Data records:
^^^^^^^^^^^^^^^^

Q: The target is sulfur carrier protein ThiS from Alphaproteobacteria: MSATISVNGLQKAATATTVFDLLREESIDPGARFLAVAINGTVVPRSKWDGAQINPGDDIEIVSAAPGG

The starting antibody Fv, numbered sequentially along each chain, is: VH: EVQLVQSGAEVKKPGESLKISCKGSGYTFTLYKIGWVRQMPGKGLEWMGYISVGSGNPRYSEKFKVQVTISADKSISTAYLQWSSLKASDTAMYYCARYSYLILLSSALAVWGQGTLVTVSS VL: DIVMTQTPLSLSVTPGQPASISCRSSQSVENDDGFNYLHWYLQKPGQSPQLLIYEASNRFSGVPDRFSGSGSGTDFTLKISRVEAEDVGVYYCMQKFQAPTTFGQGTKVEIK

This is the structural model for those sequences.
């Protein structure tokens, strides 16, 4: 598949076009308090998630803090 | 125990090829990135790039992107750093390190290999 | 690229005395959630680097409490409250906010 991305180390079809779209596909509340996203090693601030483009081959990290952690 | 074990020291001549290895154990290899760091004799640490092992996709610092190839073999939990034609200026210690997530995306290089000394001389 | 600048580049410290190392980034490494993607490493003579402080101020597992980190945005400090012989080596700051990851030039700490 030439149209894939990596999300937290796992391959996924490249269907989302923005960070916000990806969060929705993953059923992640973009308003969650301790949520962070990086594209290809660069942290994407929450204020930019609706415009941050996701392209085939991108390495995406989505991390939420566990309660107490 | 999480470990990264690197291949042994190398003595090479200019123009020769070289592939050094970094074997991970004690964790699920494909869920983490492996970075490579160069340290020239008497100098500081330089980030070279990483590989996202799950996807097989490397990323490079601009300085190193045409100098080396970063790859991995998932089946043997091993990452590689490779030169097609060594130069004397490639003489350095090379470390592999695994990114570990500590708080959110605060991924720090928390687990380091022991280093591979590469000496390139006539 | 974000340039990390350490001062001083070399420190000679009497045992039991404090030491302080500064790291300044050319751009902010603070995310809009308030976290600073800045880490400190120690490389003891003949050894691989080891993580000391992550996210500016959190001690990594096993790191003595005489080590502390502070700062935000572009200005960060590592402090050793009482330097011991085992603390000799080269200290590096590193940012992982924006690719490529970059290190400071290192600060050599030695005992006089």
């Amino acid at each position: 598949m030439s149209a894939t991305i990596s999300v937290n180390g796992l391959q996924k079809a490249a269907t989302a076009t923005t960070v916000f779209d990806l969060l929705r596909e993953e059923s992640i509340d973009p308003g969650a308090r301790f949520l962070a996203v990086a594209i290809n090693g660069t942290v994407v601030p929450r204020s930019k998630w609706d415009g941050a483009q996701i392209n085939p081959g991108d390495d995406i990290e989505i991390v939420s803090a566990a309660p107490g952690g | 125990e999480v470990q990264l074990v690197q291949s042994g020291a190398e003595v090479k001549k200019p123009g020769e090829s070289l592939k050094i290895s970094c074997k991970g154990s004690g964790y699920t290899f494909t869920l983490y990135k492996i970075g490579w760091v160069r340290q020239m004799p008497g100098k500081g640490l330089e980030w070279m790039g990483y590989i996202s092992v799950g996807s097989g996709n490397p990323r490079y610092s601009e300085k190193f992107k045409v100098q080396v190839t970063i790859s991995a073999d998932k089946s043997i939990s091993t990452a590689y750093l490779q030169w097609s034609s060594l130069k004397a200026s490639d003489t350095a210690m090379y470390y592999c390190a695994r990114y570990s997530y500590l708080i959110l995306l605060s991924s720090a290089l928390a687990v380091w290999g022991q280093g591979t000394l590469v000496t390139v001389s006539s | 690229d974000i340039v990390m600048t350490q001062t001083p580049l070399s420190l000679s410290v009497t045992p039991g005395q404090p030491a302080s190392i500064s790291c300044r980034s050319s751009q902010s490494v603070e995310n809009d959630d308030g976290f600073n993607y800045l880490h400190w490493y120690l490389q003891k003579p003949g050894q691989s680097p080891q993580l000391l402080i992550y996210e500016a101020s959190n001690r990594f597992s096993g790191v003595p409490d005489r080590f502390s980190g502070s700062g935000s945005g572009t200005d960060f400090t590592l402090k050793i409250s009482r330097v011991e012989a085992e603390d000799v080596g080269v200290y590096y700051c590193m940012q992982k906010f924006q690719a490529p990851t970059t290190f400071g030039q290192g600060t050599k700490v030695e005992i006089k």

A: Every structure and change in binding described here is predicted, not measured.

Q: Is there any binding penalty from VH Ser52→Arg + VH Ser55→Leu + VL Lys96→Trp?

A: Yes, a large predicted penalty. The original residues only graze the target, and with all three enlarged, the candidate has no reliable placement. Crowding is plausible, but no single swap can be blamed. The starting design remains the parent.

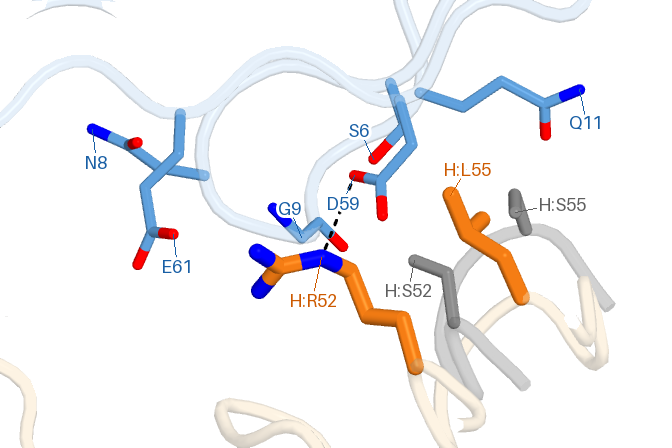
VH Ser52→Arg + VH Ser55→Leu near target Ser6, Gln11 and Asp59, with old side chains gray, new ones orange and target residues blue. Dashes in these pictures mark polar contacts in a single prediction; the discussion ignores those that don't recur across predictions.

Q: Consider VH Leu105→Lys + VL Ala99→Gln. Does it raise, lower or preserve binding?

^^^^^^^^^^^^^^^^

TASK STATEMENT:
Within the records, tally every line that contains the word "penalty". Only the resulting number should be given.

REPLY:
2